Monday, May 14


So this Wednesday I am chipping in with a gig chiefly booked by Will and Keith of the loveable Joy Collective which will deliver varied and upstanding brands of noise. About a fortnight after that I have a punkier show headlined by terrific Boston, MA band FOREIGN OBJECTS. Then after that I probably won’t be doing many shows for a mighty long time. Most likely a Swn Festival bill of some kind, as I’ve done one every year so far and I got asked again, but to be really real, most imminently touring bands on my radar right now are either too big/pricey for my smalltime operation, more suited to promotion by someone else in Cardiff, or I just don’t rate them enough to feel like stressing out about doing a pop concert for them. This is always subject to change without notice, so anyone can still enquire about the possibility of Lesson No.1 gigs – it isn’t very likely at the moment, is all.

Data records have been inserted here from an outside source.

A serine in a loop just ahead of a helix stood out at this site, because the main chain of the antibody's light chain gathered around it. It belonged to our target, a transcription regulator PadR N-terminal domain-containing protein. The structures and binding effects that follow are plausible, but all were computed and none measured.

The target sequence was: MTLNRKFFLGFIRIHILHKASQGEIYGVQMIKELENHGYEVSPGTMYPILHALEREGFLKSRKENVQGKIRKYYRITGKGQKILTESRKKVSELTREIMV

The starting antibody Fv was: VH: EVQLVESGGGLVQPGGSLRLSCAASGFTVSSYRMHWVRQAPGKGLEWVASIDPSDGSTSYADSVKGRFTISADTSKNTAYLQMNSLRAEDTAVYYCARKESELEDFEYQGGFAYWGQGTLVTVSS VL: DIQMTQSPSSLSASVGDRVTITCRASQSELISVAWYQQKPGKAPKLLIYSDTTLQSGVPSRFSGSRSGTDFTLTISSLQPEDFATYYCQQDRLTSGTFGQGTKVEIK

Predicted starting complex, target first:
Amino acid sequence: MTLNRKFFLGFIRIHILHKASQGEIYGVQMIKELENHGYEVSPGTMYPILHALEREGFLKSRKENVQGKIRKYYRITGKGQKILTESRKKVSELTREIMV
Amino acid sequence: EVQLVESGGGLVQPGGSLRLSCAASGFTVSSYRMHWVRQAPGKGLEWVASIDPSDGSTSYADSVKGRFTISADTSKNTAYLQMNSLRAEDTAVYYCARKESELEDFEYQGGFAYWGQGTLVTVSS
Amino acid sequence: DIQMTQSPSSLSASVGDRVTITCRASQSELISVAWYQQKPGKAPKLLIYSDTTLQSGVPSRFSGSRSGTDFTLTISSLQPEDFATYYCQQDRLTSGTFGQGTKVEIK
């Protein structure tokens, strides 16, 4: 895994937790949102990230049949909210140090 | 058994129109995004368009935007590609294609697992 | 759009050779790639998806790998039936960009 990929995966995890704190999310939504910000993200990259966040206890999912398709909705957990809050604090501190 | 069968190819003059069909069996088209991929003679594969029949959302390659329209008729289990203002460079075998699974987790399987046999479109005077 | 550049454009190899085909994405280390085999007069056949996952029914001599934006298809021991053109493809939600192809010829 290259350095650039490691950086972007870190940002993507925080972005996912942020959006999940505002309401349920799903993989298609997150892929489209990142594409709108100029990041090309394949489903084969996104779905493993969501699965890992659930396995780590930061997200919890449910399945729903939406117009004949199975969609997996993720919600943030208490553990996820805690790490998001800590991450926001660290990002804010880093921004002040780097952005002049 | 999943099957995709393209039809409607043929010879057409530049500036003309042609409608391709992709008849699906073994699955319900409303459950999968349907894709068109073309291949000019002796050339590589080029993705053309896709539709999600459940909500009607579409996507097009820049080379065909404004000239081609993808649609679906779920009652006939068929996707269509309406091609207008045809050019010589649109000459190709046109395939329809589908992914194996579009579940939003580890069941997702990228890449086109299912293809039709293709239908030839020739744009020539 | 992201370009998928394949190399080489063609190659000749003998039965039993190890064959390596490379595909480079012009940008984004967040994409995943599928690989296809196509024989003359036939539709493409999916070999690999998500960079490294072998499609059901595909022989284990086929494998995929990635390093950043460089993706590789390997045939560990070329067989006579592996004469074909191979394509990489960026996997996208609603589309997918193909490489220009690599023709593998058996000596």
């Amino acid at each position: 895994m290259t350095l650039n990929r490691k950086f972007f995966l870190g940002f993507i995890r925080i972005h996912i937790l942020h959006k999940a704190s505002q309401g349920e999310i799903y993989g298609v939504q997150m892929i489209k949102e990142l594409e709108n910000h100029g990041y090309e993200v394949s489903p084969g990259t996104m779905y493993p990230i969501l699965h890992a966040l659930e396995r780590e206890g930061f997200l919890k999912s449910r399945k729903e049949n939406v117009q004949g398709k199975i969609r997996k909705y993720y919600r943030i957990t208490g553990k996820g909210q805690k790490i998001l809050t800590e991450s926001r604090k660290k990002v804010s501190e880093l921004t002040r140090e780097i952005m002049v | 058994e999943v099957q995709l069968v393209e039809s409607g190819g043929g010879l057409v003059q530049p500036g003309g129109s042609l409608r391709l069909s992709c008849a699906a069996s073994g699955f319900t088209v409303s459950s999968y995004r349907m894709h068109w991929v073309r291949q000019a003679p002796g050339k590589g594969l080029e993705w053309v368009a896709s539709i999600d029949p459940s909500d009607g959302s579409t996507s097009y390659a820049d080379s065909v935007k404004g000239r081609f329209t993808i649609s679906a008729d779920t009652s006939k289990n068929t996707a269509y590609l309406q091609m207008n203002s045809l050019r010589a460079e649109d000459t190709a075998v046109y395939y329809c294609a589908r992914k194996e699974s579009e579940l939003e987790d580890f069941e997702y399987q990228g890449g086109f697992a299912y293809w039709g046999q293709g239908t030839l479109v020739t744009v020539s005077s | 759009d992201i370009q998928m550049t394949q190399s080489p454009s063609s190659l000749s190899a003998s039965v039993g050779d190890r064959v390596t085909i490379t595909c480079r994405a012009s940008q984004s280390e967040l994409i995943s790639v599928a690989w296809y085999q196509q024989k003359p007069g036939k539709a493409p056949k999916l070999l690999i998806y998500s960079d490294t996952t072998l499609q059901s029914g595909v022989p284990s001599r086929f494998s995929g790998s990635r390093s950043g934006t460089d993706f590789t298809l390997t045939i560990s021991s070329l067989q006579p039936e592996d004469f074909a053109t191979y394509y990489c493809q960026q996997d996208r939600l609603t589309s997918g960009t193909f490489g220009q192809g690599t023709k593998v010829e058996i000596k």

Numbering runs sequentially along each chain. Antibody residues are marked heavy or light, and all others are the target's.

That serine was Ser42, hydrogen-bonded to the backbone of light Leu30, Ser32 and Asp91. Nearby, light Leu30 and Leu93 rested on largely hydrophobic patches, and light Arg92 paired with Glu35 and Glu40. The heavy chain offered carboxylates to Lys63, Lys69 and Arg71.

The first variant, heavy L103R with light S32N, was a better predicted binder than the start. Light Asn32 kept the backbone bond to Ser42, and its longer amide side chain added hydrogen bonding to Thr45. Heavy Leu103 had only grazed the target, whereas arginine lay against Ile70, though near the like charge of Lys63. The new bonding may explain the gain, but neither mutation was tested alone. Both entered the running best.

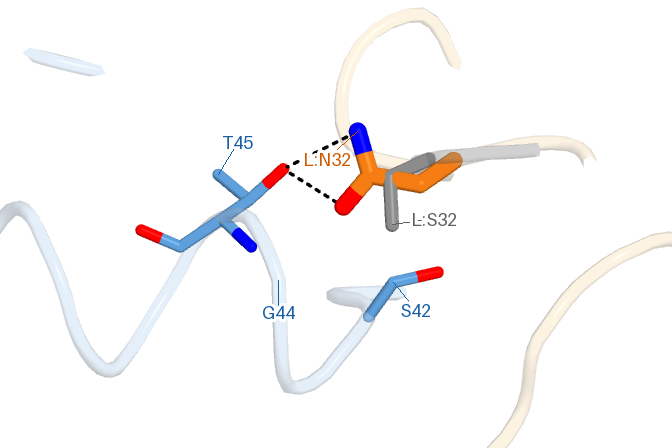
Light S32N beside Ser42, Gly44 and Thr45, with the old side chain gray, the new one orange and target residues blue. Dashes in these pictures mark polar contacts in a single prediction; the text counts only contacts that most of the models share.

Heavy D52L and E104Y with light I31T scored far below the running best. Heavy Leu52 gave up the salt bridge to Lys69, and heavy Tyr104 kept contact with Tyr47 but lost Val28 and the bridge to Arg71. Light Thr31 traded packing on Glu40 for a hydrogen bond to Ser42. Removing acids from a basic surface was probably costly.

On which note I shall stop talking about myself and shine a firefly-sized light on the musical acts playing this thing. MXLX is the headliner. The flyer at the top looks almost tauntingly as if it says MXPX, who are a popular Christian ska-punk band, but it’s MXLX. He is a guy called Matt Loveridge who lives in Bristol, and this is only one of his noms de noise – you might know him as Team Brick, under which name he’s recorded and performed since maybe 2003. He was a right old mess in those first couple of years, if this writer recalls right: junky live electronics and random surreality, with the general feeling it was all being done on the hoof somewhat. Over time, he started listening to a lot of ‘ethnomusical’ (is that the correct term? An acceptable term?) records and teaching himself throat singing, which was/is really cool to watch/listen to, especially when put through a bunch of loopy modulatey FX.

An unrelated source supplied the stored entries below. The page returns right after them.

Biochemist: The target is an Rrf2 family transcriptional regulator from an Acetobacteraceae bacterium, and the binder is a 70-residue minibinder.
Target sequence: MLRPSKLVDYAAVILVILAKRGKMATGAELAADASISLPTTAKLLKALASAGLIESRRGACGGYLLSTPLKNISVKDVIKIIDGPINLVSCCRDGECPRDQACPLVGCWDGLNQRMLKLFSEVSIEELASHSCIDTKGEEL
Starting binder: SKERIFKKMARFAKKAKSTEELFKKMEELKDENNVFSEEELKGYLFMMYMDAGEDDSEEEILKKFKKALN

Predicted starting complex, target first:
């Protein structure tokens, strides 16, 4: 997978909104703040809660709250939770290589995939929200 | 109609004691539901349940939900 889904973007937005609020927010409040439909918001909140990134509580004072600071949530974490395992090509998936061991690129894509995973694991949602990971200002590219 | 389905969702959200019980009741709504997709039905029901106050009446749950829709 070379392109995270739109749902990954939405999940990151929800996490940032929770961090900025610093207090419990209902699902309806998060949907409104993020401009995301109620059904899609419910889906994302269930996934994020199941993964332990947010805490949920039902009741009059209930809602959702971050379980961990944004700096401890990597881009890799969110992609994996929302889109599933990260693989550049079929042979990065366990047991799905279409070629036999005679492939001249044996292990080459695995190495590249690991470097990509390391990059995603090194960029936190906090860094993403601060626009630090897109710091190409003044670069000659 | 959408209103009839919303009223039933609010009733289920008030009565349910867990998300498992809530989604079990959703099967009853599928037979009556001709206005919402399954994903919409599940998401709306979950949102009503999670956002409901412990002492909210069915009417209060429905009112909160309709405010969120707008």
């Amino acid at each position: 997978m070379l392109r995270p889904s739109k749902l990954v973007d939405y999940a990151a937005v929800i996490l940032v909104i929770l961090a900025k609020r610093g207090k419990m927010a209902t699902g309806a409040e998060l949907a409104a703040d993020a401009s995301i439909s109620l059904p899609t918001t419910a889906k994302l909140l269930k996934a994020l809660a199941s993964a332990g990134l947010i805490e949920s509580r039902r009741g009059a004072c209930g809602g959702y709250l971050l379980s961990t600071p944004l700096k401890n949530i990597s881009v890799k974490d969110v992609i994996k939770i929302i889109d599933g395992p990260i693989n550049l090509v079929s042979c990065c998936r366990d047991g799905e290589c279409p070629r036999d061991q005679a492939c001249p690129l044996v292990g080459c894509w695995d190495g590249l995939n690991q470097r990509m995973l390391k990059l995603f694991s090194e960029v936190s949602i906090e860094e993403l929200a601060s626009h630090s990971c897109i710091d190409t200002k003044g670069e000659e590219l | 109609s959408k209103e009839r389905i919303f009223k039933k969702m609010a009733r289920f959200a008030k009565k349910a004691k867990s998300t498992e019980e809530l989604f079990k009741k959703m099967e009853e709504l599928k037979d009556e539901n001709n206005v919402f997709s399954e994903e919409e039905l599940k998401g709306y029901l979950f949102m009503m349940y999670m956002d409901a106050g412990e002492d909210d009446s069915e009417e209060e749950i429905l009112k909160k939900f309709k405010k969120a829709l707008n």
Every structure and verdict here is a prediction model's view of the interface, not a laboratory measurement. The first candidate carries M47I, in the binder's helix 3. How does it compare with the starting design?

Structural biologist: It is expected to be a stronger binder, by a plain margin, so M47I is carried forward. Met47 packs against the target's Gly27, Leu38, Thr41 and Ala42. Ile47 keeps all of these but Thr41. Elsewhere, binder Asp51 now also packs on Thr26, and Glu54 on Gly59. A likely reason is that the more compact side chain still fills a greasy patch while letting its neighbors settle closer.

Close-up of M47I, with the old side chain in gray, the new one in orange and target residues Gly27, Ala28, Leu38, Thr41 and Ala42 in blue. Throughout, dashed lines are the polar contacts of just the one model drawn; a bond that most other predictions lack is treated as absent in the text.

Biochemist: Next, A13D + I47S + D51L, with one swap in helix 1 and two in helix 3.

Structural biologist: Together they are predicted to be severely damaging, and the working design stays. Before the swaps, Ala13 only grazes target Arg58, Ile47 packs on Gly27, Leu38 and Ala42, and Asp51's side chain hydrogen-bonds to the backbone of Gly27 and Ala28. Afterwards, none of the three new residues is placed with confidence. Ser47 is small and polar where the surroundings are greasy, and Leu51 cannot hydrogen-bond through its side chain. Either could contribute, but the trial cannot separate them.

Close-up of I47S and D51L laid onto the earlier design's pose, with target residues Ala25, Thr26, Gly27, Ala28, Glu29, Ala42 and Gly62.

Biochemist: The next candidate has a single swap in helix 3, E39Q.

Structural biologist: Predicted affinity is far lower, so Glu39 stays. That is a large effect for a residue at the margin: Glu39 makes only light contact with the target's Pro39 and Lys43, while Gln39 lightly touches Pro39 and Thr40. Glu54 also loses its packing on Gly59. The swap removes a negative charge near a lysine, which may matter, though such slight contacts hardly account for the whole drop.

Matt’s virtuosity and uniqueness was picked up on by many in Bristol especially, the highest profile being Geoff Barrow of Portishead, and the two play together in the Kraut/prog trio BEAK>, one of Barrow’s projects during Portishead downtime. Despite this raising of his profile, Matt has continued to furnish micro-labels with music for short-run CDRs and tapes – as Team Brick, Fairhorns, Gnar Hest, Klad Hest, Knife Library and MXLX. In this latter mode, he seems to favour long pieces which approach transcendentalism and employ intense, ecclesiastical drones and scarcely shifting motifs. I seriously can’t get enough of ‘8’, the 42-minute chongout on his Bandcamp (linked above). If he pulls out something like that on Wednesday I’ll be stoked.

It will likely be an extremely jarring shift from what WOOLF are going to deliver, but Woolf are kinda jarring by design. When I booked them for this gig and told them about the rest of the bill, Colette from the band informed me that she put Team Brick on in Cardiff back in 2006, before she moved to London. Which was cool because that show was nutty (Gay Against You made a mess by throwing polystyrene everywhere), and because I had an inkling it was her that promoted it, but wasn’t sure, and didn’t want to ask cos I’d look weird. This will be Woolf’s first gig in Cardiff, and they will have copies of their 13-minute album (you may lean towards ‘EP’ here) ‘The Right Way To Play’. Released on the heroic La Vida Es En Mus label, it promises to be wickedly scratchy, itchy, practically deconstructed punk primitivism indebted to riot grrrl, especially its least rockist enclaves. The Woolf songs out there thus far (their side of a split 7” with Trash Kit and a couple of other online tracks, basically) remind me of no-one more than Skinned Teen, although Woolf aren’t 16 years old and so have different concerns.

Woolf have done a really nice poster for the UK tour, listing all the bands they’re playing with and all. It occurred to me that maybe they’re expecting ‘Brandyman DJs’ to be actual DJs who like scratch and beatmatch and that, as opposed to Ben and DC from the band Brandyman putting CDs on one after the other, which is what it will be. They will choose wisely, though, on account of their fine musical taste. Also on the bill is STACKING CHAIRS, a solo project (with occasional help) of Casey Raymond. Casey is known (to those who know) for creating weird videos for singles by pop bands large and small; he also likes to make wonky DIY noise out of keyboards, loops and contact mic’d household objects.

‘Weak-Beat And Noodles’, the first Stacking Chairs album – purchasable on the link above – reminds me of the Skaters’ tape-damaged gloop, V/VM’s assault on pop culture and the plunderphonic prototypes of John Oswald (and ‘Revolution No.9’, I guess). You won’t see much like it round here too often, so treasure these small gifts. Starts at 8pm, finishes at 11pm, fiver on the door.